Much more recently, researchers at the University of Trinity College Dublin have discovered an interesting phenomenon related to Graphene’s low bending stiffness. When exposed to some mechanical stimulus, such as cutting or indentation, graphene nanoribbons will spontaneously tear away from the point of stimulus. These tears will then fold back onto themselves, oftentimes at twist-angle different from the orientation of the bottom layer lattice. This phenomenon is exciting for a multitude of reasons. First, fabrication with 2D materials is difficult as adhesion and van der waals forces dominate as such small sizes. So, if we can stack layers of graphene without complicated machinery and robotics, creating graphene components will become significantly easier. 

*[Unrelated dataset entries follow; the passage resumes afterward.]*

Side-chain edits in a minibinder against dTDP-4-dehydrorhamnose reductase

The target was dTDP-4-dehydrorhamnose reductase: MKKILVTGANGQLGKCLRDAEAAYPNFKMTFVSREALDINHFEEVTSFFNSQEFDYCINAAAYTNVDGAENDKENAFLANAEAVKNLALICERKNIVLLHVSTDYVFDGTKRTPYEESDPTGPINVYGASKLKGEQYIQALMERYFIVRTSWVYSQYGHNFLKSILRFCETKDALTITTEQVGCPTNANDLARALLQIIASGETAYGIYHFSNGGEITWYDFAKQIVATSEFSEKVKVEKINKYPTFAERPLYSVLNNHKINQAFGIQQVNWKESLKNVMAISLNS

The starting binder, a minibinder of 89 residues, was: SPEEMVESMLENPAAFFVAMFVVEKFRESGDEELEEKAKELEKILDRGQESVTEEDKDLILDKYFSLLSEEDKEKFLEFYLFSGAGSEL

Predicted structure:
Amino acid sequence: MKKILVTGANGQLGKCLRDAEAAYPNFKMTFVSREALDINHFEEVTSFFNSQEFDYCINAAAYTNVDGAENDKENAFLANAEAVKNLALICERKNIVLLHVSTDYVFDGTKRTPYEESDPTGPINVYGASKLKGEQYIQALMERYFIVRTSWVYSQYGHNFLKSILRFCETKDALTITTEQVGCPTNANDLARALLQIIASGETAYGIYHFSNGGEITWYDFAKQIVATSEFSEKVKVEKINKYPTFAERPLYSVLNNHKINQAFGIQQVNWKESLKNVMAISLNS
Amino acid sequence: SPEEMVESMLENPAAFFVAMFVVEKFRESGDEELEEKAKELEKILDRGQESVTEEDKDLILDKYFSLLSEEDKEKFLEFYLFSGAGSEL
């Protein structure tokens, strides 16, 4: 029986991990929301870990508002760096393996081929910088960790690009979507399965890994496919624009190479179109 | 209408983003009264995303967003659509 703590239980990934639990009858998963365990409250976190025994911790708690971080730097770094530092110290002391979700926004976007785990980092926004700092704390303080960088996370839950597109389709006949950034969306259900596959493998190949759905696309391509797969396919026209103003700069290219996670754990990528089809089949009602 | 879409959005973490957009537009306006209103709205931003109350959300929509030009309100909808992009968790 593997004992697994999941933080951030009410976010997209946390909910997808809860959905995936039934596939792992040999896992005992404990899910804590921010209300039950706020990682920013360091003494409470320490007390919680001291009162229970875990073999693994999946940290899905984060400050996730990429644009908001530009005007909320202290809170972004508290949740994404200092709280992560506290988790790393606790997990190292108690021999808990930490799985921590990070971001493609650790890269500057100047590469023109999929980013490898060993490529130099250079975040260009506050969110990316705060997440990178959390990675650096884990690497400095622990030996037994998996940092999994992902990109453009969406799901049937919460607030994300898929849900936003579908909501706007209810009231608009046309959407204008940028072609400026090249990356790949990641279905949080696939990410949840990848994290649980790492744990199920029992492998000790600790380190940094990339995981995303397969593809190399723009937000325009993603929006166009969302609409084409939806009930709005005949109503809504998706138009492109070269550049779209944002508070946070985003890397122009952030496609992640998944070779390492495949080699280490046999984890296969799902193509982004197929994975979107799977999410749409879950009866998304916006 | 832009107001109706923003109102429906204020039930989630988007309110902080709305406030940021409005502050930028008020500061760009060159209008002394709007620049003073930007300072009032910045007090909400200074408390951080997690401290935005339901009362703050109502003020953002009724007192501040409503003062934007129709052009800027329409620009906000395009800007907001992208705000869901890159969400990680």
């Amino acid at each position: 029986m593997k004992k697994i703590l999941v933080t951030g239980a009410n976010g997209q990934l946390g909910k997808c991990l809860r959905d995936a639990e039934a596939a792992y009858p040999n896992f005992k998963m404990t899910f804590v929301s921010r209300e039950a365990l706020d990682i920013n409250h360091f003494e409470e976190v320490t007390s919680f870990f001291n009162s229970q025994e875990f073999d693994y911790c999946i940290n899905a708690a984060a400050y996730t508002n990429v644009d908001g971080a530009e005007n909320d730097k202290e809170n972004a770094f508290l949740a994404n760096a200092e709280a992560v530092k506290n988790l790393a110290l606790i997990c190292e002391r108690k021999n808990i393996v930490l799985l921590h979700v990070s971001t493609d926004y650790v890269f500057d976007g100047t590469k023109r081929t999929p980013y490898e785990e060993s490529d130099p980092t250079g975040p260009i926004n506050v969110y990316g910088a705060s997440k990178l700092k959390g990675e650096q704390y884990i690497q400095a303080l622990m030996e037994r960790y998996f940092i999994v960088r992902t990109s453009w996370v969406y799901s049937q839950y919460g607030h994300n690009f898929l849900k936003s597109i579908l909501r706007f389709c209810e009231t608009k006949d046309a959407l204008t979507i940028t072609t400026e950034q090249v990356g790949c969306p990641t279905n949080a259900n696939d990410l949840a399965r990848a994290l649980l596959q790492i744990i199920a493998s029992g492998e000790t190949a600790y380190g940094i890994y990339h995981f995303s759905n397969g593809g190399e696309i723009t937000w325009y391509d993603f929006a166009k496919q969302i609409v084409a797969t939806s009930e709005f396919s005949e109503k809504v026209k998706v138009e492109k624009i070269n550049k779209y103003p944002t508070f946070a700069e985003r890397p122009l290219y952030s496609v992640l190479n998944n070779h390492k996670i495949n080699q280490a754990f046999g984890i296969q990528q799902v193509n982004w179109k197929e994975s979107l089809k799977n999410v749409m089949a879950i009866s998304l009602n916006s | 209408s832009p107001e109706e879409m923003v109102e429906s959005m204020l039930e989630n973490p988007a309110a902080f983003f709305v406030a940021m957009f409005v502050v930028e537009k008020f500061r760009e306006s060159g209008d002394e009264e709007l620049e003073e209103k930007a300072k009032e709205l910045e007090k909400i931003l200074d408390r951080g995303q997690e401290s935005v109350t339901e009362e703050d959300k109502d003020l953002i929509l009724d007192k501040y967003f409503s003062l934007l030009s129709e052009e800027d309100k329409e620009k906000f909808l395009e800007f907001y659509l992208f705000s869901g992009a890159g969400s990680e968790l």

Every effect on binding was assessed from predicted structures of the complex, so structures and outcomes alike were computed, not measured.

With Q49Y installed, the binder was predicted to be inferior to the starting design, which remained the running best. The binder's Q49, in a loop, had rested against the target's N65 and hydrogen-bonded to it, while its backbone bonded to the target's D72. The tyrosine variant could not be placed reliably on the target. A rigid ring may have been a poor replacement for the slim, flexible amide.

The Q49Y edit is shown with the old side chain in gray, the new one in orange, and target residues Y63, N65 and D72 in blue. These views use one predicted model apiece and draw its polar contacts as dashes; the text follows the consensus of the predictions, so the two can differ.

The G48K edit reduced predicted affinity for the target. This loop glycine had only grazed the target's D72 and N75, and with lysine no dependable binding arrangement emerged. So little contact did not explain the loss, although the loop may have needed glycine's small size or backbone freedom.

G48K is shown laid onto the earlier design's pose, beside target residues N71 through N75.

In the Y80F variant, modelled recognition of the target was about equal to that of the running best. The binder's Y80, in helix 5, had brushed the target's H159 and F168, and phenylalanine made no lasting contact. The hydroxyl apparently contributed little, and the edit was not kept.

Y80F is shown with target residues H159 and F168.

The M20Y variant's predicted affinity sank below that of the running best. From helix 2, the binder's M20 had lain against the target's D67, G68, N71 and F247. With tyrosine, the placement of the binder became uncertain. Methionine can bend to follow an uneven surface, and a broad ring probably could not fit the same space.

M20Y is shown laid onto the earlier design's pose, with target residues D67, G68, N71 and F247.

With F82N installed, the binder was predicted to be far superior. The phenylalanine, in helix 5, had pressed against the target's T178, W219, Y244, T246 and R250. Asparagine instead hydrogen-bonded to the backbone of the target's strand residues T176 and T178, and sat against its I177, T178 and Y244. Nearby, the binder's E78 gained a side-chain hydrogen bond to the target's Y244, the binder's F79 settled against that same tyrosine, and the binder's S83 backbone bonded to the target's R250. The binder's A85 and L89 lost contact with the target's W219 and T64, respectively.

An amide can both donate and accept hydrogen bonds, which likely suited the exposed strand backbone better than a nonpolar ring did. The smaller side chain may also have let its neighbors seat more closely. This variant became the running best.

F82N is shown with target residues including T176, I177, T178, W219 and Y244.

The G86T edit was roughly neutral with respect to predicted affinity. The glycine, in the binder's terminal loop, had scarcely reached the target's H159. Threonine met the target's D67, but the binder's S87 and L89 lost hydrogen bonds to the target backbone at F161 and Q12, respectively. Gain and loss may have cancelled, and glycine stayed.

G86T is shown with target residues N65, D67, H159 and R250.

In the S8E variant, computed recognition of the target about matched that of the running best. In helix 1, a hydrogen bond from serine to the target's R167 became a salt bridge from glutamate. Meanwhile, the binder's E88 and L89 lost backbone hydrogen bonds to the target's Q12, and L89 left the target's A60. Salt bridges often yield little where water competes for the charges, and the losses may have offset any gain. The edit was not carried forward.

However, since this process, called Auto-Kirigami, is dependent on so many factors, there is not enough researched data on the topic to create a model. Thus, the focus of our research is to study the surrounding parameters of Auto-Kirigami so that one day, the process can be controlled for applications. From related research on graphene and its mechanics, there are a couple important starting points for understanding what influences Auto-Kirigami, one of them being humidity. Graphene follows the trend seen in bulk graphite, in which friction increases as Relative Humidity decreases. Since Auto-Kirigami will be heavily dependent on the friction interaction between layers of graphene, it is important to know how humidity will change the formation of Auto-Kirigami. 

Thus, the topic of our research is studying Auto-Kirigami formed through Atomic Force Microscopy cutting while varying Relative Humidity. Cuts will be made on monolayer samples of graphene and the formation of Kirigami will be observed in addition to the frictional data gathered during cutting.